» Problem details
Find the string "MSVQFPLTNLLPNRGVAALLPGDVQVAVFRTSDDRVYALSNIDPFSRAAVMSRGIVGDRDGVPVAVSPMHKNAFDLRTGVCVDDPEVSLAVFPVRVDAGMVMVGAP" in the listing below and return each line it appears in.

» Provided data
· · ·
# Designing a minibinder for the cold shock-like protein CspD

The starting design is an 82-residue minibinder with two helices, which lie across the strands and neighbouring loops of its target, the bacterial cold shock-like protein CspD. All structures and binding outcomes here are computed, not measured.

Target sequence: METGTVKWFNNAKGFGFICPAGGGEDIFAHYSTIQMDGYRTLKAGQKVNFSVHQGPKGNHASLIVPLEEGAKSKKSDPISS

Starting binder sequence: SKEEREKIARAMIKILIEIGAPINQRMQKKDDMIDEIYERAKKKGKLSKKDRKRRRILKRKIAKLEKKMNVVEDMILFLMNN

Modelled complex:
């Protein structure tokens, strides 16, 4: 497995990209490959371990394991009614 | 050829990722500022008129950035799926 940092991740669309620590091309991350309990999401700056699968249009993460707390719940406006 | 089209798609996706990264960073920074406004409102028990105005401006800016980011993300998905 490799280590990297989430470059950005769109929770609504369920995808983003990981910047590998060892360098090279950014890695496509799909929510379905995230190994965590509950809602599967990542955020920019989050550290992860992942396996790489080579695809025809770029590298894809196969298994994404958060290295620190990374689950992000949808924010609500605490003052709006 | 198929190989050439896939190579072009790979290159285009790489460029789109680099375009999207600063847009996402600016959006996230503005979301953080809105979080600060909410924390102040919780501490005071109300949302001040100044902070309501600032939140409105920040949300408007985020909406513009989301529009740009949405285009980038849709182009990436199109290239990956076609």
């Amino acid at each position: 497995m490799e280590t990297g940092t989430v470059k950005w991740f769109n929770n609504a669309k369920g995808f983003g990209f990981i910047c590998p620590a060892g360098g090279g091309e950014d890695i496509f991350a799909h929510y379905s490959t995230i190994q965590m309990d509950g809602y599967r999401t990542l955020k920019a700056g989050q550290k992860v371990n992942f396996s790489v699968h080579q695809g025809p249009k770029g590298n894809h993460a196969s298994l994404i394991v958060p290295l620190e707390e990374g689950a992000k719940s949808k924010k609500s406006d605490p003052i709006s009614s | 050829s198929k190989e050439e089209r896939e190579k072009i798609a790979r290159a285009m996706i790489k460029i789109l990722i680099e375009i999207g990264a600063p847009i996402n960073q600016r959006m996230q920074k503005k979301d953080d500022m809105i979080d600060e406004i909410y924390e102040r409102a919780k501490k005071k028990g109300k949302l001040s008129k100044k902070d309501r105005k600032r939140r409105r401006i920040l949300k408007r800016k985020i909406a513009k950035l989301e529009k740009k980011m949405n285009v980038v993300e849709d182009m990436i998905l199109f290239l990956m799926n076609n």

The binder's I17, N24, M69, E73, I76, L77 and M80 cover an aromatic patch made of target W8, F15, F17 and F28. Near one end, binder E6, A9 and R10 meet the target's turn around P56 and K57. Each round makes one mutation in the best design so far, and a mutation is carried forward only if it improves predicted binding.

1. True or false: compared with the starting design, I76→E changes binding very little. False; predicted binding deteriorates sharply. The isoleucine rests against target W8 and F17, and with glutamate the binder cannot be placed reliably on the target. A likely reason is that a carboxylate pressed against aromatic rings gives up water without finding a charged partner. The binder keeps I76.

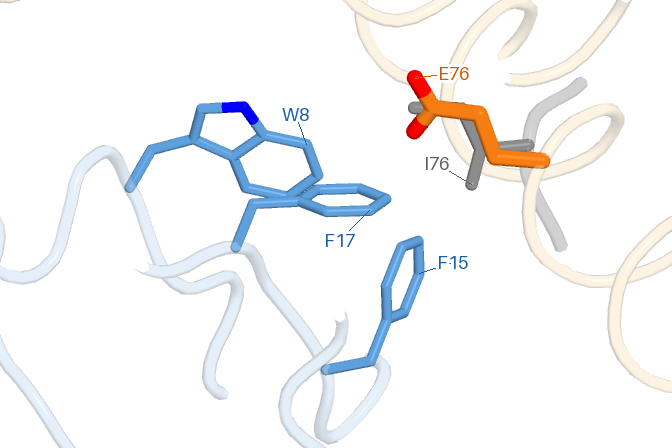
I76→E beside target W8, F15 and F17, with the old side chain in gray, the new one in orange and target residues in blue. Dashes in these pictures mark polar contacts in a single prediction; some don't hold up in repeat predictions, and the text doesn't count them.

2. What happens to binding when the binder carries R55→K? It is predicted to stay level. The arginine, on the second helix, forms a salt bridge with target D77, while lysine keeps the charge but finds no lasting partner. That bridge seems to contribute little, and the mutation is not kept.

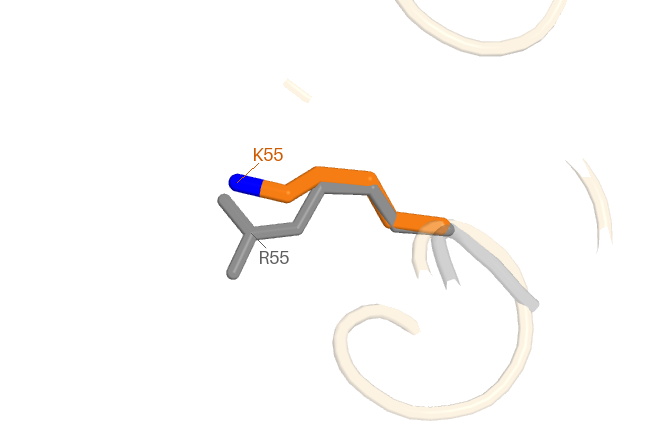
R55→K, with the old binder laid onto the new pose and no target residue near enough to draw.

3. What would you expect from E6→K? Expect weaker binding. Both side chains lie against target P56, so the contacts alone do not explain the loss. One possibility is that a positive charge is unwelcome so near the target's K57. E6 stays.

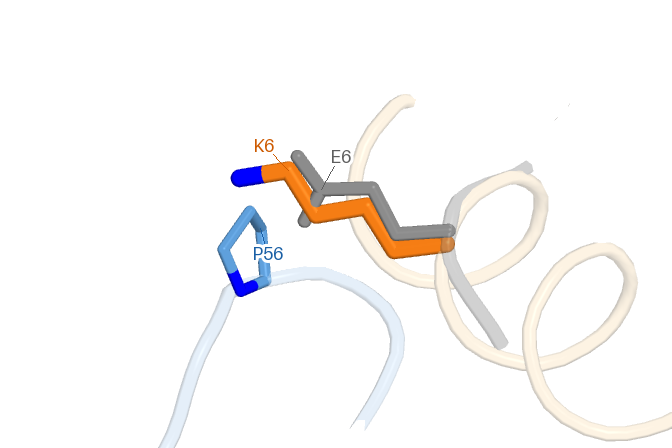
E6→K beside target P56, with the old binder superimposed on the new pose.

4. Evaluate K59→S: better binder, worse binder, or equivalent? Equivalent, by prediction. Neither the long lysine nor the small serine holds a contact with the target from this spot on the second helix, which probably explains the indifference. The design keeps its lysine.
· · ·
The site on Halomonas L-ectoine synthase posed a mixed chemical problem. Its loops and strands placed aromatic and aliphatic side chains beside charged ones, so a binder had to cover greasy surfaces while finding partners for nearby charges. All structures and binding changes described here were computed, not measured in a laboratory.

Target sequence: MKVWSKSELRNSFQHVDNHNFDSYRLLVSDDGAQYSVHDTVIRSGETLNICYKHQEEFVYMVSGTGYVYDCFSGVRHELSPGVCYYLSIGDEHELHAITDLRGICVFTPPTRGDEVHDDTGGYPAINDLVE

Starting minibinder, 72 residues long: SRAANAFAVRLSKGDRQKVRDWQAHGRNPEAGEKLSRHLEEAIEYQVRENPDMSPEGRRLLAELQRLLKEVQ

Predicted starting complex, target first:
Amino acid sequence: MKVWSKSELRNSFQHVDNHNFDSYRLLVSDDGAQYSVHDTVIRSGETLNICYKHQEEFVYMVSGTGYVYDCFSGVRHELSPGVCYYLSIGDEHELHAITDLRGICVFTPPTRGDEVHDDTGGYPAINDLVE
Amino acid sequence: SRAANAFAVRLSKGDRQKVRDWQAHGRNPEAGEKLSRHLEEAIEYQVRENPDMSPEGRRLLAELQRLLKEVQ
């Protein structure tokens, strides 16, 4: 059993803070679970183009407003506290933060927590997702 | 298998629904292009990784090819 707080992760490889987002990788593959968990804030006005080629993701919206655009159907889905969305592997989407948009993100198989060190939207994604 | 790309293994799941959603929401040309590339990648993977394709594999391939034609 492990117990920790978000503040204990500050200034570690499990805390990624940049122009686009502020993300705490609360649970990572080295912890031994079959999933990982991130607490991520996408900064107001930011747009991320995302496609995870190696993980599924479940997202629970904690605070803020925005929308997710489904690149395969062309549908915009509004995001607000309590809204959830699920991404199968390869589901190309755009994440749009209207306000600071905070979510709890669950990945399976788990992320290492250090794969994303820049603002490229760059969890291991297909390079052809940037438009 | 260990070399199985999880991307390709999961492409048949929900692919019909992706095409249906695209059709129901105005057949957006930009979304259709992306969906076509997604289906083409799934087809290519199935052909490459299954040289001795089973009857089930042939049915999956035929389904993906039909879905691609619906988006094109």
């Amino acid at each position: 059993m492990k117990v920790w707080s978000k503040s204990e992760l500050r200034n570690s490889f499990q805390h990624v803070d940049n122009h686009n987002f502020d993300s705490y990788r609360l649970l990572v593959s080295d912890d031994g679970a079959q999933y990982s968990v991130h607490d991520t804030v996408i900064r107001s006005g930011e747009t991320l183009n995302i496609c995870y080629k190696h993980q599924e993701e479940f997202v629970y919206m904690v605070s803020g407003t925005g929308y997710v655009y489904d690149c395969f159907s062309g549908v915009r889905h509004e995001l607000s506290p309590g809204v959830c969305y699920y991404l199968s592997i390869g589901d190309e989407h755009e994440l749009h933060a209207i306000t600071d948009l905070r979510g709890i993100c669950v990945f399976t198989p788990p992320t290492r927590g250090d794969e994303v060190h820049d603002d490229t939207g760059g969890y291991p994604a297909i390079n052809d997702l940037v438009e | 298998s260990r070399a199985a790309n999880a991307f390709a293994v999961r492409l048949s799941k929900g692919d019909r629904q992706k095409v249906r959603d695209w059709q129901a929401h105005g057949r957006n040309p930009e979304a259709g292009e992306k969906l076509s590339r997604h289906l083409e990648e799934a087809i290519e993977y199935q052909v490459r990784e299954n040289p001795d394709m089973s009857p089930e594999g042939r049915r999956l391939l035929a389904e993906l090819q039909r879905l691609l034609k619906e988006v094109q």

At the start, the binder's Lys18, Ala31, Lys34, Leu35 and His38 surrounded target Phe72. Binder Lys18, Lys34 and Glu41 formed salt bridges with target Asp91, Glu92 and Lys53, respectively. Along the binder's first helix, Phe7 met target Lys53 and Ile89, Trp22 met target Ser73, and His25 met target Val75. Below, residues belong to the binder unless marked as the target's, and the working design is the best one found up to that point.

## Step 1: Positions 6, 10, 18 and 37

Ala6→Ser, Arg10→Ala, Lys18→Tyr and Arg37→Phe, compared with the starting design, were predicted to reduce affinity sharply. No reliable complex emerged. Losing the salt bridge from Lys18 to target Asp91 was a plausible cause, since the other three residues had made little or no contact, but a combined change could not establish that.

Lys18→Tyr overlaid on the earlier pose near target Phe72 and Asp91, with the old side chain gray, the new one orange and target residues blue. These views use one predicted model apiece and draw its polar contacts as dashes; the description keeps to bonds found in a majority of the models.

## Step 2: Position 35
· · ·
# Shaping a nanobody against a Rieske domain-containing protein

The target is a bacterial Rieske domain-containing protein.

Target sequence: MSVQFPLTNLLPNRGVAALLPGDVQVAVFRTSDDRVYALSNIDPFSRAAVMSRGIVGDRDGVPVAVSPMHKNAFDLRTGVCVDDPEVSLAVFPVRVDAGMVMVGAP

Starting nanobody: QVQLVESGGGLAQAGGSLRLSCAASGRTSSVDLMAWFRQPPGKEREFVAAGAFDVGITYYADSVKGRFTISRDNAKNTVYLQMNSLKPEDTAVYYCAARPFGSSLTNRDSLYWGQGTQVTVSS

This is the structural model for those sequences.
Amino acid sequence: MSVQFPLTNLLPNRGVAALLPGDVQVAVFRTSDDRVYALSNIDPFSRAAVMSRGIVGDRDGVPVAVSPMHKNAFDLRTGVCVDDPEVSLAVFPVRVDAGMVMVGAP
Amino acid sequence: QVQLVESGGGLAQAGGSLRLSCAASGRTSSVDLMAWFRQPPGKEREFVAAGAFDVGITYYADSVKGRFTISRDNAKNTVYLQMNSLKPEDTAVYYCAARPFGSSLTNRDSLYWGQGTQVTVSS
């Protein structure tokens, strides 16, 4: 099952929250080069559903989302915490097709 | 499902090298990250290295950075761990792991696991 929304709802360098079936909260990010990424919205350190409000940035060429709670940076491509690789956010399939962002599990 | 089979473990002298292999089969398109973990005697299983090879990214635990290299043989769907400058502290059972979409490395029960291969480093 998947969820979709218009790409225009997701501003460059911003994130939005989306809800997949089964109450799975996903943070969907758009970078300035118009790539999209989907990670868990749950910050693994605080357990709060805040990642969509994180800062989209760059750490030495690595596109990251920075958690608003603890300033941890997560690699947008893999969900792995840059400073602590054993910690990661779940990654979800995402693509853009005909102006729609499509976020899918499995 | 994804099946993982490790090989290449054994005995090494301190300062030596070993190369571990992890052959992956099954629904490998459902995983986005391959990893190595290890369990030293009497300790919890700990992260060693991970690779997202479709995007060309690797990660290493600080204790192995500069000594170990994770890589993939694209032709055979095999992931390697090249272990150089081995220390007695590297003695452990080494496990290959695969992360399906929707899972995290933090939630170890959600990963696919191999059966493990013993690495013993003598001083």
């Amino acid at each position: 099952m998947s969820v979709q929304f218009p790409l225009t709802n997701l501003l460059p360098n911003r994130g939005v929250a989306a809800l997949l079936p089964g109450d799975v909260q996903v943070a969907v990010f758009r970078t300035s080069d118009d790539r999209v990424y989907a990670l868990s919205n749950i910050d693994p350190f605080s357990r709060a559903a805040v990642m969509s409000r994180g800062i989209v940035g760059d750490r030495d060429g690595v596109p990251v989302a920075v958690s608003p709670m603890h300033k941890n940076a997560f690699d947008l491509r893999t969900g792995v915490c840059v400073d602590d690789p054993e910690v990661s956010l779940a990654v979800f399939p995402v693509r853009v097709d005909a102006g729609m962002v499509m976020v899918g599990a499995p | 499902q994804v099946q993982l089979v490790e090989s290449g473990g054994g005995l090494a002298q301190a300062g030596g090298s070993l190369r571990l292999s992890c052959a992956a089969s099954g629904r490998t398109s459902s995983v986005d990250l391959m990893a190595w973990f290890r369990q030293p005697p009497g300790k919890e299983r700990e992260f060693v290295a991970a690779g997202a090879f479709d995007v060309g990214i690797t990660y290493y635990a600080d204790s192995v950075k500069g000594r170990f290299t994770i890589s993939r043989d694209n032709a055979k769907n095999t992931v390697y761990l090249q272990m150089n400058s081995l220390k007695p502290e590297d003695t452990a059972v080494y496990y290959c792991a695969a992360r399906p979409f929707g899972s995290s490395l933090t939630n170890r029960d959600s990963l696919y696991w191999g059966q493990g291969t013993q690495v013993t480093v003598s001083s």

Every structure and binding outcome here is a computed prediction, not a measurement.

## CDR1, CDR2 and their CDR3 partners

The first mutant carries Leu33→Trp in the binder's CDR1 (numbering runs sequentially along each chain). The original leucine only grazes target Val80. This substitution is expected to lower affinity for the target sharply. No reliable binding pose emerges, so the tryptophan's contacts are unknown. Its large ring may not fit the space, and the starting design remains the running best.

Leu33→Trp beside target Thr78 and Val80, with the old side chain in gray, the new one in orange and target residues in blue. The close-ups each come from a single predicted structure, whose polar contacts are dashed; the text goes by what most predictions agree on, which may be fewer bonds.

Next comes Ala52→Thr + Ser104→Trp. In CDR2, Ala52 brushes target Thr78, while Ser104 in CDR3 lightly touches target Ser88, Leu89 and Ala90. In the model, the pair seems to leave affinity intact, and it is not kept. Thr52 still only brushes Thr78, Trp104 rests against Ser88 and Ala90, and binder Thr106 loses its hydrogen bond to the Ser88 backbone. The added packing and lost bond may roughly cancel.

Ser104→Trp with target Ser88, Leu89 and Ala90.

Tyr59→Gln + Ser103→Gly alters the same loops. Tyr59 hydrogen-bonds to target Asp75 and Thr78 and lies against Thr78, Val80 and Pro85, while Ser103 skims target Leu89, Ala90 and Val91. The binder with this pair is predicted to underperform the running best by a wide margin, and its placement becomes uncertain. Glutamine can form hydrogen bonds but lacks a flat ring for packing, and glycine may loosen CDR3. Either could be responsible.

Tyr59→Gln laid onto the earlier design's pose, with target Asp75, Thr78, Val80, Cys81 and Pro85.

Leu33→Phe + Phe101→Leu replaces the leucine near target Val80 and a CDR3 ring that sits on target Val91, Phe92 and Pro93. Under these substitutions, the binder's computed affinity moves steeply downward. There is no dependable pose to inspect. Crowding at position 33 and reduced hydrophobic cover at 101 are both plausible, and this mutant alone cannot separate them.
· · ·
» Output for this task
Target sequence: MSVQFPLTNLLPNRGVAALLPGDVQVAVFRTSDDRVYALSNIDPFSRAAVMSRGIVGDRDGVPVAVSPMHKNAFDLRTGVCVDDPEVSLAVFPVRVDAGMVMVGAP
Amino acid sequence: MSVQFPLTNLLPNRGVAALLPGDVQVAVFRTSDDRVYALSNIDPFSRAAVMSRGIVGDRDGVPVAVSPMHKNAFDLRTGVCVDDPEVSLAVFPVRVDAGMVMVGAP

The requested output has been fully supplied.